Nobody seemed to know what to say, right off. Faces drew tight. Shoulders were shrugged. Glances, seemingly meaningful, were exchanged, but not with me. Eye contact of that sort was rare as a seven-dollar bill. Things were said that didn’t mean anything: It’s hard to know, it’s complicated, Sheila’s a tough nut to crack, Sam could be a weird egg.
“Listen,” I said. “You people have been through a lot. Lord knows. You’ve lost a lot of people you love. Good people. In a short time. And here’s your last link to one of them, this girl who got dropped on you even though you probably didn’t want her, but here she is, and she was Sam’s, and you loved Sam, and Sam is gone, and she’s all you’ve got left of Sam. So you’ve got your loyalty to Sam, and you don’t want to hurt this girl, and neither do I. Neither does anybody. But there’s stuff going on here that doesn’t smell right. I’ve seen it all, and now I’ve got the spiritual gift of seeing through it all. I watched my Ed’s head crushed between the cab and the bed of an old pickup truck, and I watched my housekeeper fall off the side of a cliff with her house back when we still lived in the mountains. I don’t know what to do with any of it. All I know is there’s this girl, and one way or another she’s in over her head, and we’ve got to get her home so she can make some kind of life for herself and not have everybody just thinking of her as the widow at the ripe old age of fourteen or whatever she is.”
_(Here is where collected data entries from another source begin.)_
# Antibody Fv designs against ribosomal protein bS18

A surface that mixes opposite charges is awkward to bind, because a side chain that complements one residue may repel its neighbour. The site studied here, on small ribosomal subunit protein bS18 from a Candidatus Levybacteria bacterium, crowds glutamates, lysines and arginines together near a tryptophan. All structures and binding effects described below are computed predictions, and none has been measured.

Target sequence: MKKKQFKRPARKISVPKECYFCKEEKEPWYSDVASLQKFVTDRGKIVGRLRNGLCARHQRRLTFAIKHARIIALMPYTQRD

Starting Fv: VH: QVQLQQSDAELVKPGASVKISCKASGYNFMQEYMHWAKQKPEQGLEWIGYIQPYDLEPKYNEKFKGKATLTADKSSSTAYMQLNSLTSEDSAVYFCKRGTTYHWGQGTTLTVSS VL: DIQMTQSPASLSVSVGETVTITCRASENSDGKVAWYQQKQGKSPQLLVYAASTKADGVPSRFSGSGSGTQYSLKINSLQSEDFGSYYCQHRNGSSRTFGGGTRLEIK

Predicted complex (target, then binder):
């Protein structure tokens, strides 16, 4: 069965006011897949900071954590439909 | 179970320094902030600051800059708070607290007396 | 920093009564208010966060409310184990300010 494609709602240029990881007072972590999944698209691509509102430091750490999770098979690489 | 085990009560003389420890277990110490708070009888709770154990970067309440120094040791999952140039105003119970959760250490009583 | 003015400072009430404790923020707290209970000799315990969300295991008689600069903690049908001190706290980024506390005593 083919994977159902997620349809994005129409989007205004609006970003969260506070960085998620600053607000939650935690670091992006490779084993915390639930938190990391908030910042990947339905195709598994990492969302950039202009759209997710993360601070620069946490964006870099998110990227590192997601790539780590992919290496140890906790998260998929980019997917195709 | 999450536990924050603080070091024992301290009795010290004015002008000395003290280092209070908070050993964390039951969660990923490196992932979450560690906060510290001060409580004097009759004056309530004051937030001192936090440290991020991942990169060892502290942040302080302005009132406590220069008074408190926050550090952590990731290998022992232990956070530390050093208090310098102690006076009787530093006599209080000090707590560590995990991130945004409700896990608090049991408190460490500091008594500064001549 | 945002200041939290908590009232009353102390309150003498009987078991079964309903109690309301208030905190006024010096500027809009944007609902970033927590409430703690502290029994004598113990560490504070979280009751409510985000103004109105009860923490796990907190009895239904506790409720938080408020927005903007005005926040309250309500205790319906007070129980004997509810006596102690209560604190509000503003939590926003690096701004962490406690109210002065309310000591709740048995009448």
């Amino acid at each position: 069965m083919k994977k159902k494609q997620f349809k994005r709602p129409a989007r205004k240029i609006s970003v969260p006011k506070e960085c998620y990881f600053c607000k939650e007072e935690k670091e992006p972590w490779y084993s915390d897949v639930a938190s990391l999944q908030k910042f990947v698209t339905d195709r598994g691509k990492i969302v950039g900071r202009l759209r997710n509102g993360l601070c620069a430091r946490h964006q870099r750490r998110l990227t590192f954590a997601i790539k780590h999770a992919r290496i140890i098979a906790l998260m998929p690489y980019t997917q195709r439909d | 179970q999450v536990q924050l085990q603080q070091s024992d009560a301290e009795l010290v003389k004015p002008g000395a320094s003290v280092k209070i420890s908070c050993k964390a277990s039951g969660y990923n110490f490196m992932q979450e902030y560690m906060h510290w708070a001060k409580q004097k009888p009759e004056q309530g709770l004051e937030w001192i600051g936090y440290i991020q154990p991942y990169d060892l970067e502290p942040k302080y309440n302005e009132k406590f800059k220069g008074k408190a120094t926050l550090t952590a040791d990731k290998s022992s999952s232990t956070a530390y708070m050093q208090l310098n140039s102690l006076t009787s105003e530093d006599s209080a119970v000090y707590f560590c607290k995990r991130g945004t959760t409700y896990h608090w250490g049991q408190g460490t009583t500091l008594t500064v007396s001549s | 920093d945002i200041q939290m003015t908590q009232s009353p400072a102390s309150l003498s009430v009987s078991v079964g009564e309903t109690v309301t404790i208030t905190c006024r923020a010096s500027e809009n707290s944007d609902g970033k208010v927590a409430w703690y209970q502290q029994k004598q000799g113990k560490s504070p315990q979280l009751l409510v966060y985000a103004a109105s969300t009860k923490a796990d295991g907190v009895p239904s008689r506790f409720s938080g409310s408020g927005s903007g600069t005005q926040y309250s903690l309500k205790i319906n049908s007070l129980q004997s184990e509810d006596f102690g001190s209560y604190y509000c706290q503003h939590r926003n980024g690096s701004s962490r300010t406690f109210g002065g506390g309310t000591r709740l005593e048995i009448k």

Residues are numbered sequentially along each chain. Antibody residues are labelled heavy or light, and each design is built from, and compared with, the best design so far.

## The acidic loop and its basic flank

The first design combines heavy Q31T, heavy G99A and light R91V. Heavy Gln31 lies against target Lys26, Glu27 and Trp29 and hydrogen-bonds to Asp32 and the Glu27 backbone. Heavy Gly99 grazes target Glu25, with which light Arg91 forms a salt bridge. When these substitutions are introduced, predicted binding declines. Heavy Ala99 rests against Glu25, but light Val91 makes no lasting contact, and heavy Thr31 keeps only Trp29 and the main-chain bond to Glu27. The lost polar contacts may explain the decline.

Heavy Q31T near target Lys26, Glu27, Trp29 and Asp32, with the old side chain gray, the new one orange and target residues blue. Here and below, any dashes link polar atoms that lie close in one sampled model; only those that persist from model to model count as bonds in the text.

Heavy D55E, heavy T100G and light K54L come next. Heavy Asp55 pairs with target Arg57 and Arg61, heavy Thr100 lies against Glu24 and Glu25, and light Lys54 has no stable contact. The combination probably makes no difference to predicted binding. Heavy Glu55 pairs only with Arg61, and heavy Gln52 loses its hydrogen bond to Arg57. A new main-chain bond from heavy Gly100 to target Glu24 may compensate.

I went on like that for a while, just provoking. It didn’t hurt me one bit to do it. I just beat on them like that. When an English word wouldn’t do, I used a French word, and when French wasn’t crude enough, I hammered them with Kreyol. I played the tired old widow and I played Ervin’s monster come down from the north to chew and spit. Finally, Sisters Patty and Thelma started talking a little. Yes, they said, Sam was a weird egg. Yes, Sheila was a tough nut to crack. It’s not that they knew things and were choosing to withhold them from me, their interrogator. They didn’t know, and it’s what they didn’t know that wore them at the edges. What they had to offer was gossip, idle talk, conjecture, theories half-formed. What they had was nothing edifying. What they had wasn’t much. That’s why the hemming and that’s why the hawing.